* Aim of the exercise *
Those lines of the records that contain "model" are to be located and copied.

[Data items]
□ □ □ □ □
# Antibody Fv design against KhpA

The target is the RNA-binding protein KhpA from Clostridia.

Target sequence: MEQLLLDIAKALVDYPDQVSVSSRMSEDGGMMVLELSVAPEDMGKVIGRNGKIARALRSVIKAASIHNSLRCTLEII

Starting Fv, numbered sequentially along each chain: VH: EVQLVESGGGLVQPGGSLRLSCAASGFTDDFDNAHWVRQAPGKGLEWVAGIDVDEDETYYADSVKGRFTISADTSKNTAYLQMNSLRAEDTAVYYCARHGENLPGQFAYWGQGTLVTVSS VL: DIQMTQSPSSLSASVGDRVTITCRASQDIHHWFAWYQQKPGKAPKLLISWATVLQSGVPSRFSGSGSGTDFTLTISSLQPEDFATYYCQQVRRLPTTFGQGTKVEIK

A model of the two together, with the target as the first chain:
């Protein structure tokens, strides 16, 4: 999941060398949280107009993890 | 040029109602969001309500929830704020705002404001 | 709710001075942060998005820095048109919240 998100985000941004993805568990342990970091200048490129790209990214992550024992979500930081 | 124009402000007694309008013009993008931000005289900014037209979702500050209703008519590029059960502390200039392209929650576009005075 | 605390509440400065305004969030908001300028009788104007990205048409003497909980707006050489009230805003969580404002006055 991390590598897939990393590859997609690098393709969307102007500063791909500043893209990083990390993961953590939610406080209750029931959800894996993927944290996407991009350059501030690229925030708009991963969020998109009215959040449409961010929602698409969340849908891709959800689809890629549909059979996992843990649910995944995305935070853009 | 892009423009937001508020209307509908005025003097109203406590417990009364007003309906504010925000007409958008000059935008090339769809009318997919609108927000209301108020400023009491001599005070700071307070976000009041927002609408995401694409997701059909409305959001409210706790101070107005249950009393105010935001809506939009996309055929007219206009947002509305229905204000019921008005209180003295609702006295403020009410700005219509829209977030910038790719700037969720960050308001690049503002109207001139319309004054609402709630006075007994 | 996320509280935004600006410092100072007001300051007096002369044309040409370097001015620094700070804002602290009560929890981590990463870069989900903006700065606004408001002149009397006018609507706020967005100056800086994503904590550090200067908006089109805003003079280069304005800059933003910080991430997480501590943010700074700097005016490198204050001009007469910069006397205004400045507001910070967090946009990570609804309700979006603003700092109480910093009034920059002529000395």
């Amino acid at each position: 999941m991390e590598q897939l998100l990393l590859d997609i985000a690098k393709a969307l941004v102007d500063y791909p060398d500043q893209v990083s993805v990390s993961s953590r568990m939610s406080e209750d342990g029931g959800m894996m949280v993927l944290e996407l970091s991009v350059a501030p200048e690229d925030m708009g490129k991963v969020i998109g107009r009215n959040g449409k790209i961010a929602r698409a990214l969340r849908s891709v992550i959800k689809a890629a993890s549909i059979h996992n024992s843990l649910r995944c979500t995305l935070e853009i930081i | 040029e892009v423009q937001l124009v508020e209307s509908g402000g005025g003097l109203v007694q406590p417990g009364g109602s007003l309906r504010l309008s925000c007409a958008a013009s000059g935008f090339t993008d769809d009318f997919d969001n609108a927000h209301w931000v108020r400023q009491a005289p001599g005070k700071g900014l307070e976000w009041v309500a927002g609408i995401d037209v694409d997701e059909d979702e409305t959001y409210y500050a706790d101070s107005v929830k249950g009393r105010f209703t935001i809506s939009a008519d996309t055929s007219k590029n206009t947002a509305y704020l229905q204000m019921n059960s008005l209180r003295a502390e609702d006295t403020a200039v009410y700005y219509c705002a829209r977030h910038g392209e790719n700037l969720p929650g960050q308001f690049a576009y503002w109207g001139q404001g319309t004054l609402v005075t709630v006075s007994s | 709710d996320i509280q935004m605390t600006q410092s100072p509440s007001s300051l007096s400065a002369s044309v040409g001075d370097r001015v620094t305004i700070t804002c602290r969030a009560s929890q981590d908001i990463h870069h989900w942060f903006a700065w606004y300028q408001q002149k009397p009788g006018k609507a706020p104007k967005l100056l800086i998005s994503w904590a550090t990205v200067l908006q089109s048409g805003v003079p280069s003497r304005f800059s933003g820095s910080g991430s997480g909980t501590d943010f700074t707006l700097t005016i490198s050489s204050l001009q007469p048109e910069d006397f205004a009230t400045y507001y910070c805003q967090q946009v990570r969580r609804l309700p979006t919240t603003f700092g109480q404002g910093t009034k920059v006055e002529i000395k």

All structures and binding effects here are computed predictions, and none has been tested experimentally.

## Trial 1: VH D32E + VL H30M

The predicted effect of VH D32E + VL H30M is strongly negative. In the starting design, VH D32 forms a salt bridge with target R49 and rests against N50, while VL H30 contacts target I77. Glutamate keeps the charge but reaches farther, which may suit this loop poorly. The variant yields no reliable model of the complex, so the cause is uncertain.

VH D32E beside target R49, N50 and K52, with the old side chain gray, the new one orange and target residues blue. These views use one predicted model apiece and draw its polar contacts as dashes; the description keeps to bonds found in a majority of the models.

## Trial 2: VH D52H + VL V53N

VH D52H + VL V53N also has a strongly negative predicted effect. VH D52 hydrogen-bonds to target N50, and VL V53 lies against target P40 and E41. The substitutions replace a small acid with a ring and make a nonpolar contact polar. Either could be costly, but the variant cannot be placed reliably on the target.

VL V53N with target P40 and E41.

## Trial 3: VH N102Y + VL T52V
□ □ □ □ □
* Output of the task *
A model of the two together, with the target as the first chain:
The predicted effect of VH D32E + VL H30M is strongly negative. In the starting design, VH D32 forms a salt bridge with target R49 and rests against N50, while VL H30 contacts target I77. Glutamate keeps the charge but reaches farther, which may suit this loop poorly. The variant yields no reliable model of the complex, so the cause is uncertain.
VH D32E beside target R49, N50 and K52, with the old side chain gray, the new one orange and target residues blue. These views use one predicted model apiece and draw its polar contacts as dashes; the description keeps to bonds found in a majority of the models.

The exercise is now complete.